Popstar: Never Stop Never Stopping (2016)

Even if the music in Popstar, The Lonely Island’s parody of puffed-up music documentaries such as Justin Bieber’s Never Say Never, is so era-specific that it doesn’t quite hold up now, the film’s observations about celebrity culture and its relationship with the media do. The world of pop megastar Conner4Real, played with disturbing guilelessness by Andy Samberg, is one of depraved media stunts, outlandish flattery and, eventually, abject cruelty. There’s something depressingly real about the way Popstar depicts the music industry as a pack of vultures ready to dispose of its stars the moment fresher meat comes along.

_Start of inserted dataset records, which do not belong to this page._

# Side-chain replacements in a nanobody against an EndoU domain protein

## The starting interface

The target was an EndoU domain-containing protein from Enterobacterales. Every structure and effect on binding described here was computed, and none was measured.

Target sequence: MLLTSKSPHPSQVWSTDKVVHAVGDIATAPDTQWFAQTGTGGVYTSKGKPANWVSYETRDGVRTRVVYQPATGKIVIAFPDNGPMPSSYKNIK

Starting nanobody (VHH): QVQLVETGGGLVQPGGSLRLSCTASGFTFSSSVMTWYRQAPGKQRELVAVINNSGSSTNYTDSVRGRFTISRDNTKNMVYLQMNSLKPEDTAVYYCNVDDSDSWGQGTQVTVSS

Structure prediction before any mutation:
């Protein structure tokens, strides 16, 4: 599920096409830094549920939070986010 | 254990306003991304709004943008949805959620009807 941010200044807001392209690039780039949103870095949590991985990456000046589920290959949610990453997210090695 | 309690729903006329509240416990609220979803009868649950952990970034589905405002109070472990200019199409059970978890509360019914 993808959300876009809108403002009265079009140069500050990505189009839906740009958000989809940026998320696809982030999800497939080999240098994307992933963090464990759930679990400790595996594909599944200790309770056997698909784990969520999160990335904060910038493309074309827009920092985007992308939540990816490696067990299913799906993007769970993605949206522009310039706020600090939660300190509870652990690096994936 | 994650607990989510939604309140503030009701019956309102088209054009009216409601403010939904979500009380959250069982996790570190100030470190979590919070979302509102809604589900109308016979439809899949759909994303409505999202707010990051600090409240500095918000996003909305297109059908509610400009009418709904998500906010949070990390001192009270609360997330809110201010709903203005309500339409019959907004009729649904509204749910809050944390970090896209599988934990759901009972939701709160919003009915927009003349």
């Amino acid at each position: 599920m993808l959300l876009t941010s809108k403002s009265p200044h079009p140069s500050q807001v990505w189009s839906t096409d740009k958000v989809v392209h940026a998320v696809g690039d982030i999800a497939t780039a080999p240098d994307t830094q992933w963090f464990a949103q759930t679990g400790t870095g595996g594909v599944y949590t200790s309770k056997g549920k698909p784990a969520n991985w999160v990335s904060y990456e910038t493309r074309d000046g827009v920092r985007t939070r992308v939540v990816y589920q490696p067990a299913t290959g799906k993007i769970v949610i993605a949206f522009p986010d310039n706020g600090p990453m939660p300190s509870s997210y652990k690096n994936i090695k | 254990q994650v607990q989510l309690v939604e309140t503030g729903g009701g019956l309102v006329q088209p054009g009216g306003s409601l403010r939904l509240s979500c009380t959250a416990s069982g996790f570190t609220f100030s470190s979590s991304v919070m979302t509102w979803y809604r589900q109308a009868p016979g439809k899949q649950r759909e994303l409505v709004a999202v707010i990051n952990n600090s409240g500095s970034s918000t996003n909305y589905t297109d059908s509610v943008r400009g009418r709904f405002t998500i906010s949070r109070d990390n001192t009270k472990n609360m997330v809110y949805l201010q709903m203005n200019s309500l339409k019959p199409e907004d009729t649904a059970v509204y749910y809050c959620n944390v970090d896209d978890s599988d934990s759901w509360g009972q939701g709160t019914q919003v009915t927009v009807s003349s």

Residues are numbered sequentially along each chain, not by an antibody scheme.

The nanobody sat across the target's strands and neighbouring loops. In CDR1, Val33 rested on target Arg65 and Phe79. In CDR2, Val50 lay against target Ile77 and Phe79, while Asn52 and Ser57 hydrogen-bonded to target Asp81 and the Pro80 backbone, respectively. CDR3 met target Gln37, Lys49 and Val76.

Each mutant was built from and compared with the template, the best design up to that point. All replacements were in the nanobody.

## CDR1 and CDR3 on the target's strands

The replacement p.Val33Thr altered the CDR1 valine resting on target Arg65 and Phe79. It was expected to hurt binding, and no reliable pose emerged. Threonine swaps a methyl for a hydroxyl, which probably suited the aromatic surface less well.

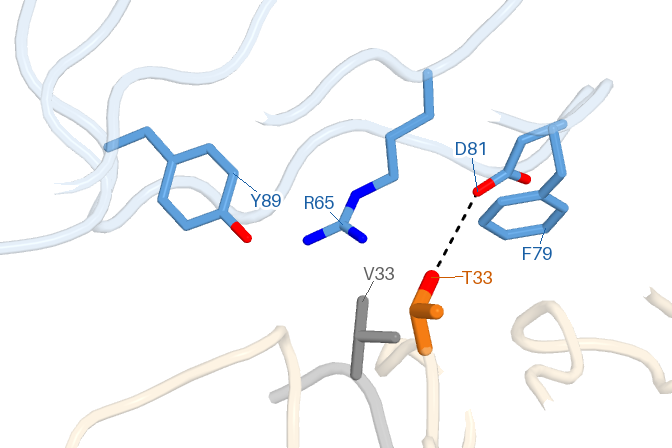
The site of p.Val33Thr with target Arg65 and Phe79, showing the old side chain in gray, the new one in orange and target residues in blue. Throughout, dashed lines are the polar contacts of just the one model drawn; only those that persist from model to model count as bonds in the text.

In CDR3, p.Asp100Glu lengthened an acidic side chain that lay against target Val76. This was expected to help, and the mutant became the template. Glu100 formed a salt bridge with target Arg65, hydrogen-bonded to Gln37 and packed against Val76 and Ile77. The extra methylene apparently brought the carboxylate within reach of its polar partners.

Walk Hard: The Dewey Cox Story (2007)

A pitch-perfect skewering of early-00s music biopics such as Ray and Walk the Line, Walk Hard is ridiculous – Jack Black plays Paul McCartney – but in tune with its inspirations enough to work as both an affecting rock film and a damning satire. Its beats are painfully familiar – early tragedy, meteoric rise, infidelity, experimentation with drugs, downward spiral, late-career triumphant return – to the point that you start to wonder if it should be required viewing for anyone seeking to make a rock biopic.

This Is Spinal Tap (1984)

The most incredible thing about Spinal Tap might be the fact that, 40 years after its initial release, it still feels like the definitive music industry satire: a wry, straight-faced parody of self-indulgent “rockumentaries” that unearths infinite truths about the egos and artistic ambitions of many famous bands, as well as the airheaded support teams around them. Everything in the film, from the band’s relationship with the press to its idiotic album concepts, still feels bracingly real, to the point that you have to wonder what new material the forthcoming sequel, currently filming, can offer. But there is one new rock trope that’s been beaten to death since the original’s release: nowadays, you’d be hard-pressed to find an arena rock band that hasn’t described one of their tours as “very Spinal Tap”.